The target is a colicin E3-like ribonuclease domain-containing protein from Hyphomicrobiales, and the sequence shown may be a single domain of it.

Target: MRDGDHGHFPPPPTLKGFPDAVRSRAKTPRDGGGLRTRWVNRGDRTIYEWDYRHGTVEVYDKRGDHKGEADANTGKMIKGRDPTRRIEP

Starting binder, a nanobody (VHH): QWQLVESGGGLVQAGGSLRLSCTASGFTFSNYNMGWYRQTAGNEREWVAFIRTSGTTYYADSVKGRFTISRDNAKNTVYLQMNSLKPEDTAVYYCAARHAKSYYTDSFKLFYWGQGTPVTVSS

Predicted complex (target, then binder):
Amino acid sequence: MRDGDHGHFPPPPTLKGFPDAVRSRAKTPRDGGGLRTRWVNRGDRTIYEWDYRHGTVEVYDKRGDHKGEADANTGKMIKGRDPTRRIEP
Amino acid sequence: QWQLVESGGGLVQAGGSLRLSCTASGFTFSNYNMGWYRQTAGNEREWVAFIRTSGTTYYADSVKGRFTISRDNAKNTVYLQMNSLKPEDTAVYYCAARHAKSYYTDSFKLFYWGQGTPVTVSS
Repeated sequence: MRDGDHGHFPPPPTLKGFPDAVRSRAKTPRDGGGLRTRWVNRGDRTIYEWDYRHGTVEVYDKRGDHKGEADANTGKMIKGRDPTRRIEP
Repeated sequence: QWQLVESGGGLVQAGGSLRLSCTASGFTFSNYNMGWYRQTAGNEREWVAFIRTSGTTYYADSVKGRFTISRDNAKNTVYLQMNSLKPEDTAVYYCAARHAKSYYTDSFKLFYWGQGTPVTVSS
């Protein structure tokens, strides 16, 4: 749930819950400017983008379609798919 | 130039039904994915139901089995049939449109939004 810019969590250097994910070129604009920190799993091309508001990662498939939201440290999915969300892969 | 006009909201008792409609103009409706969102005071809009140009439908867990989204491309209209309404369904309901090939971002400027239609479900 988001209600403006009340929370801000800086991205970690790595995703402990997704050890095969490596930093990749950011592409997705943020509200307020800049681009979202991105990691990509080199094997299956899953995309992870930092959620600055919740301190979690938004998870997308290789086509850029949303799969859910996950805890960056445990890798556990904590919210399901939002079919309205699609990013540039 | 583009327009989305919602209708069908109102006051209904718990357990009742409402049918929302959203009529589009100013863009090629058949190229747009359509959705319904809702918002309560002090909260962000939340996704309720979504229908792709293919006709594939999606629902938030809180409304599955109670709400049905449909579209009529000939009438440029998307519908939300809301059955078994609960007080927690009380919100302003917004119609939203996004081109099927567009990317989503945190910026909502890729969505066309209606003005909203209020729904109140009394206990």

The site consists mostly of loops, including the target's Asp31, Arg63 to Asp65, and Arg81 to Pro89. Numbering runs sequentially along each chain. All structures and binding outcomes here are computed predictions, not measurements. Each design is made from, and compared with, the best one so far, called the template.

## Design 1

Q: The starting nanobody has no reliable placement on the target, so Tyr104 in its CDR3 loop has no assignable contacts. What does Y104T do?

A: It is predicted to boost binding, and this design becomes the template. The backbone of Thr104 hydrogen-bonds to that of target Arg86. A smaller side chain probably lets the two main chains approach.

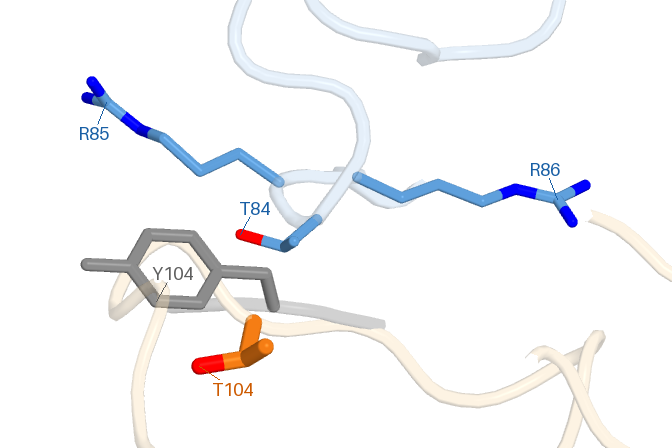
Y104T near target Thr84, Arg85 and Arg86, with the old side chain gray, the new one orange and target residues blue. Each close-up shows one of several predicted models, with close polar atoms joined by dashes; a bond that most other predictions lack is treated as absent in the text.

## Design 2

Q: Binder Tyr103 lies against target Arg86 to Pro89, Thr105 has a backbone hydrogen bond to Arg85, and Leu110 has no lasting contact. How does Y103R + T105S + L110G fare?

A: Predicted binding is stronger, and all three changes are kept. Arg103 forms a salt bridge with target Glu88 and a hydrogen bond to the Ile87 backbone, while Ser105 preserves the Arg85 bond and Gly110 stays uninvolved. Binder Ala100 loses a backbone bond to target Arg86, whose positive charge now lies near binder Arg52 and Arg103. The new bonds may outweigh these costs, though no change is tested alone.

···

WHAT NEEDS TO BE DONE:
An exact copy is needed of every line from the one holding "Q: The starting" to the end of the entries above, both ends kept and each picture dropped.

REPLY TO THE TASK:
Q: The starting nanobody has no reliable placement on the target, so Tyr104 in its CDR3 loop has no assignable contacts. What does Y104T do?

A: It is predicted to boost binding, and this design becomes the template. The backbone of Thr104 hydrogen-bonds to that of target Arg86. A smaller side chain probably lets the two main chains approach.

Y104T near target Thr84, Arg85 and Arg86, with the old side chain gray, the new one orange and target residues blue. Each close-up shows one of several predicted models, with close polar atoms joined by dashes; a bond that most other predictions lack is treated as absent in the text.

## Design 2

Q: Binder Tyr103 lies against target Arg86 to Pro89, Thr105 has a backbone hydrogen bond to Arg85, and Leu110 has no lasting contact. How does Y103R + T105S + L110G fare?

A: Predicted binding is stronger, and all three changes are kept. Arg103 forms a salt bridge with target Glu88 and a hydrogen bond to the Ile87 backbone, while Ser105 preserves the Arg85 bond and Gly110 stays uninvolved. Binder Ala100 loses a backbone bond to target Arg86, whose positive charge now lies near binder Arg52 and Arg103. The new bonds may outweigh these costs, though no change is tested alone.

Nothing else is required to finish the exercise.